··· MATERIALS PROVIDED ···

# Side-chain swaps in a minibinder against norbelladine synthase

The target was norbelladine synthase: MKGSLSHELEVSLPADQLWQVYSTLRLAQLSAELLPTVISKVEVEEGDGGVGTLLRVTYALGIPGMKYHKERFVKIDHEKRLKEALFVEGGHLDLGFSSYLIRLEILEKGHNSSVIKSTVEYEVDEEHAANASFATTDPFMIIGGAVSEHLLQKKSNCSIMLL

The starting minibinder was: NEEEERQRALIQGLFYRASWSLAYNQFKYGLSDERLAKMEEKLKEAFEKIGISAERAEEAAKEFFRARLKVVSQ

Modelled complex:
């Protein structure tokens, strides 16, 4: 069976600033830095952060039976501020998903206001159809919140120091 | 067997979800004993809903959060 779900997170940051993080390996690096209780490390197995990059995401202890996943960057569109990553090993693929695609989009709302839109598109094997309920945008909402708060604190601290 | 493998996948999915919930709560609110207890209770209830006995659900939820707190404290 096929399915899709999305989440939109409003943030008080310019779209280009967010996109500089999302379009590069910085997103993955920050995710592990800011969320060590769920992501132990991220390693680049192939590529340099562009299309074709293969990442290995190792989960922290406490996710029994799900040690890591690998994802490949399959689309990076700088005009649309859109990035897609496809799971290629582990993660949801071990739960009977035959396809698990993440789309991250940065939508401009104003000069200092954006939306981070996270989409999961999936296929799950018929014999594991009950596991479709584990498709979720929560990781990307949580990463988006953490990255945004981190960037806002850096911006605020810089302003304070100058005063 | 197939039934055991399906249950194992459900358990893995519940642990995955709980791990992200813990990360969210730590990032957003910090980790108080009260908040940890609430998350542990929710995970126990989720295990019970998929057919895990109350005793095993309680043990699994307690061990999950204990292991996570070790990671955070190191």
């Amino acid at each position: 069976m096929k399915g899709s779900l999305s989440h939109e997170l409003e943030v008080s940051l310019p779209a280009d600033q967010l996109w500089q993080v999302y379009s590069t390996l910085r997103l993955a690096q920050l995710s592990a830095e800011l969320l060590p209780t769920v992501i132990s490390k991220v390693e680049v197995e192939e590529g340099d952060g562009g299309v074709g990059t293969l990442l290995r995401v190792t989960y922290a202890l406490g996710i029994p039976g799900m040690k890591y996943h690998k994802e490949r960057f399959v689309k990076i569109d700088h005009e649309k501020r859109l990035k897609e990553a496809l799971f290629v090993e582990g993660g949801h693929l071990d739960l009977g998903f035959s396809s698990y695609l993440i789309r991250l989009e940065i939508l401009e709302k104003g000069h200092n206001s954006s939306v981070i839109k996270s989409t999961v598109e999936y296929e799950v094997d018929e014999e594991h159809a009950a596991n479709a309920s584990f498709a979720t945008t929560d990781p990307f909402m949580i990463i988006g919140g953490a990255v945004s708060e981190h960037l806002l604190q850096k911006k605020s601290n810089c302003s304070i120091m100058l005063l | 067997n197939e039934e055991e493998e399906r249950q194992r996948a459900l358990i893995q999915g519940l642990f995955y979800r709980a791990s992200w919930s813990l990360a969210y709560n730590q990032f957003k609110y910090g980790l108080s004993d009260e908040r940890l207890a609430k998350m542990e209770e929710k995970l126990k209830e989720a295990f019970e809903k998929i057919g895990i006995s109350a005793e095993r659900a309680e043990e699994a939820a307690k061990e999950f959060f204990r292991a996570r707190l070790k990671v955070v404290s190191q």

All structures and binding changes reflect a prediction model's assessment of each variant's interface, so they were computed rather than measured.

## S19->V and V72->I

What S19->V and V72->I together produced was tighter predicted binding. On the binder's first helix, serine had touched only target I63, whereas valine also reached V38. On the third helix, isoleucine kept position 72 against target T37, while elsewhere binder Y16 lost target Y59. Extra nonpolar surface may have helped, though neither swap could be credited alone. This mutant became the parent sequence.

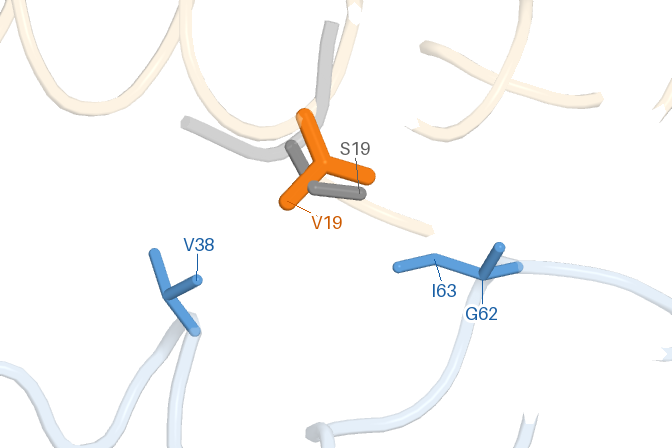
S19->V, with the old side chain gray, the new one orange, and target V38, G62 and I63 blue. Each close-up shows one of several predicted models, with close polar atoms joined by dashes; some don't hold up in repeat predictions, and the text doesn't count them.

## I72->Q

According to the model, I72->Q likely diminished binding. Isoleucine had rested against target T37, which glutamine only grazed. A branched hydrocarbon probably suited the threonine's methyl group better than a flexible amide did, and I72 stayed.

···

EXERCISE DETAILS: What lines above contain the string "synthase"? Copy all of them.

WRITTEN RESPONSE:
# Side-chain swaps in a minibinder against norbelladine synthase
The target was norbelladine synthase: MKGSLSHELEVSLPADQLWQVYSTLRLAQLSAELLPTVISKVEVEEGDGGVGTLLRVTYALGIPGMKYHKERFVKIDHEKRLKEALFVEGGHLDLGFSSYLIRLEILEKGHNSSVIKSTVEYEVDEEHAANASFATTDPFMIIGGAVSEHLLQKKSNCSIMLL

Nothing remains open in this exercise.